Características: ensaio clínico, randomizado, controlado, duplo cego.
N: 225 pacientes, 149 nos grupos de intervenção, 76 controles.
Duração: 28 dias.
Substância: solução oral de canabidiol (20 ou 10 mg/kg, divididos em duas doses por dia).
Resultado: diminuição na frequência de crises epilépticas, mas aumento de efeitos colaterais, nos pacientes tratados com canabidiol.
>> Cannabidiol in patients with seizures associated with Lennox-Gastaut syndrome.
Estudo com crianças de diversos países para avaliar a resposta de pacientes com síndrome de Lennox-Gastaut ao canabidiol oral, com ênfase na frequência das crises convulsivas.
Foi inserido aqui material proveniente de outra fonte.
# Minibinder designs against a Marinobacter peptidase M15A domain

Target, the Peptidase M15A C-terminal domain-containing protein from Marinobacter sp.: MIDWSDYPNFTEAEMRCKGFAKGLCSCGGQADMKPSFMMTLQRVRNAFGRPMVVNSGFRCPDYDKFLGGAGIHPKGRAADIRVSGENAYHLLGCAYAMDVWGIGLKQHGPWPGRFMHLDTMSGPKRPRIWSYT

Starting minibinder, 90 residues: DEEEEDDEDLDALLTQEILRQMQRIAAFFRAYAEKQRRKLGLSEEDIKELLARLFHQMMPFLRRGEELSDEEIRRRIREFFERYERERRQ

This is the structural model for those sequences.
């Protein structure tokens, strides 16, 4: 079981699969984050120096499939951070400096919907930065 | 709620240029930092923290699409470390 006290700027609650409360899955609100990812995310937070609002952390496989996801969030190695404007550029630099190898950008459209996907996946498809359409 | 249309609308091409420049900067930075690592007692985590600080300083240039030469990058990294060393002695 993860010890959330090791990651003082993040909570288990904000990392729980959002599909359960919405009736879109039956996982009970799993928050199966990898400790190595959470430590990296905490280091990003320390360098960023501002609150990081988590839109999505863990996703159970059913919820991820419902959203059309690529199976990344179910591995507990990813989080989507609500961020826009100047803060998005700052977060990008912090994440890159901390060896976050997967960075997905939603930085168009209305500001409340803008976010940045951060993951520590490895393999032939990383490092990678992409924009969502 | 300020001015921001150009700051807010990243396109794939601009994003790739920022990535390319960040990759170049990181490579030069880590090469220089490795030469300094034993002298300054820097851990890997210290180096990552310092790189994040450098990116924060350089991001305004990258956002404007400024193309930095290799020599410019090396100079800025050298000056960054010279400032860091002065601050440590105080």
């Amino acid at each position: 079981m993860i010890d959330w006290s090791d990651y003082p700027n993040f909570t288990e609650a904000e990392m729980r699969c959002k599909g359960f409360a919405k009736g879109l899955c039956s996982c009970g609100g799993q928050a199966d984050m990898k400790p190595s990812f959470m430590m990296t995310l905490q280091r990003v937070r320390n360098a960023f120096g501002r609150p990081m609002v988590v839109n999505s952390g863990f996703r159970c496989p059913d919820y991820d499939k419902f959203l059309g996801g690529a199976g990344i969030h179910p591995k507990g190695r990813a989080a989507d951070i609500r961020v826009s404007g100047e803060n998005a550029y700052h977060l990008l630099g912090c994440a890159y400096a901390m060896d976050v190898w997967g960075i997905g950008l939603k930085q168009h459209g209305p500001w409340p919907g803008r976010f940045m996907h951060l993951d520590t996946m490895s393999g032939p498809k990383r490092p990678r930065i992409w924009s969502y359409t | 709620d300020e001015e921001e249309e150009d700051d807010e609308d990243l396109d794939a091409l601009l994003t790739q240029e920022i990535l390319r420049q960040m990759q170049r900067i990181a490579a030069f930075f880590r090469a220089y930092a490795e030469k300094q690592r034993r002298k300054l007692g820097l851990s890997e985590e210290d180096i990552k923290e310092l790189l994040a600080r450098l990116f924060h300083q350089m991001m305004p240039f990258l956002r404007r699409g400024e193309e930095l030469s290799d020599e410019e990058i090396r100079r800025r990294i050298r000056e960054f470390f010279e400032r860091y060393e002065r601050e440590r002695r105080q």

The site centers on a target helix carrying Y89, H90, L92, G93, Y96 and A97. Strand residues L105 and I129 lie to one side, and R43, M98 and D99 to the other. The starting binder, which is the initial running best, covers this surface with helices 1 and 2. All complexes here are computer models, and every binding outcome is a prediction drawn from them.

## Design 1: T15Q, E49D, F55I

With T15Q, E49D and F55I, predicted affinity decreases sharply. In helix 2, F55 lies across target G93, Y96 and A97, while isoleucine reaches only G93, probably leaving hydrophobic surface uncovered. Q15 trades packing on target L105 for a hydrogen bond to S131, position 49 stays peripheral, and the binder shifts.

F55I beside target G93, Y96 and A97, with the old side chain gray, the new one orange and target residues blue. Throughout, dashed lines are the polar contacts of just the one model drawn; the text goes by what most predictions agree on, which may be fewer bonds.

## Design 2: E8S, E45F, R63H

Características: ensaio clínico, randomizado, controlado, duplo cego.
N: 171 pacientes, 86 no grupo de intervenção, 85 controles.
Duração: 14 semanas.
Substância: canabidiol oral (20 mg/kg, duas vezes por dia).
Resultado: diminuição na frequência de crises epilépticas, com efeitos colaterais bem tolerados.
Estudo para avaliar os efeitos do canabidiol (em adição a anticonvulsivantes convencionais) na frequência das crises convulsivas de pacientes com síndrome de Dravet. O foco do estudo foi utilizar a dose de 10 mg/kg, comparando seus efeitos à dose de 20 mg/kg.
Características: ensaio clínico, randomizado, controlado, duplo cego.
N: 198 pacientes, 133 nos grupos de intervenção, 65 controles.
Duração: 14 semanas.
Substância: solução oral de canabidiol (20 ou 10 mg/kg).
Resultado: diminuição na frequência de crises epilépticas nos grupos de intervenção, com melhor tolerabilidade ao tratamento na dose de 10 mg/kg.
Revisão sistemática da literatura avaliando a resposta de pacientes com epilepsia ao tratamento com drogas canabinoides e seu impacto na qualidade de vida desses pacientes.
Características: revisão sistemática.
N: seis RCTs (trials controlados e randomizados) e 30 estudos observacionais.
Resultado: em geral, o uso de canabinoides foi associado a menor frequência de crises convulsivas e mais qualidade de vida, mas também a mais efeitos adversos sérios. A maior parte dos estudos é focada em crianças com síndromes epilépticas graves e refratárias ao tratamento convencional.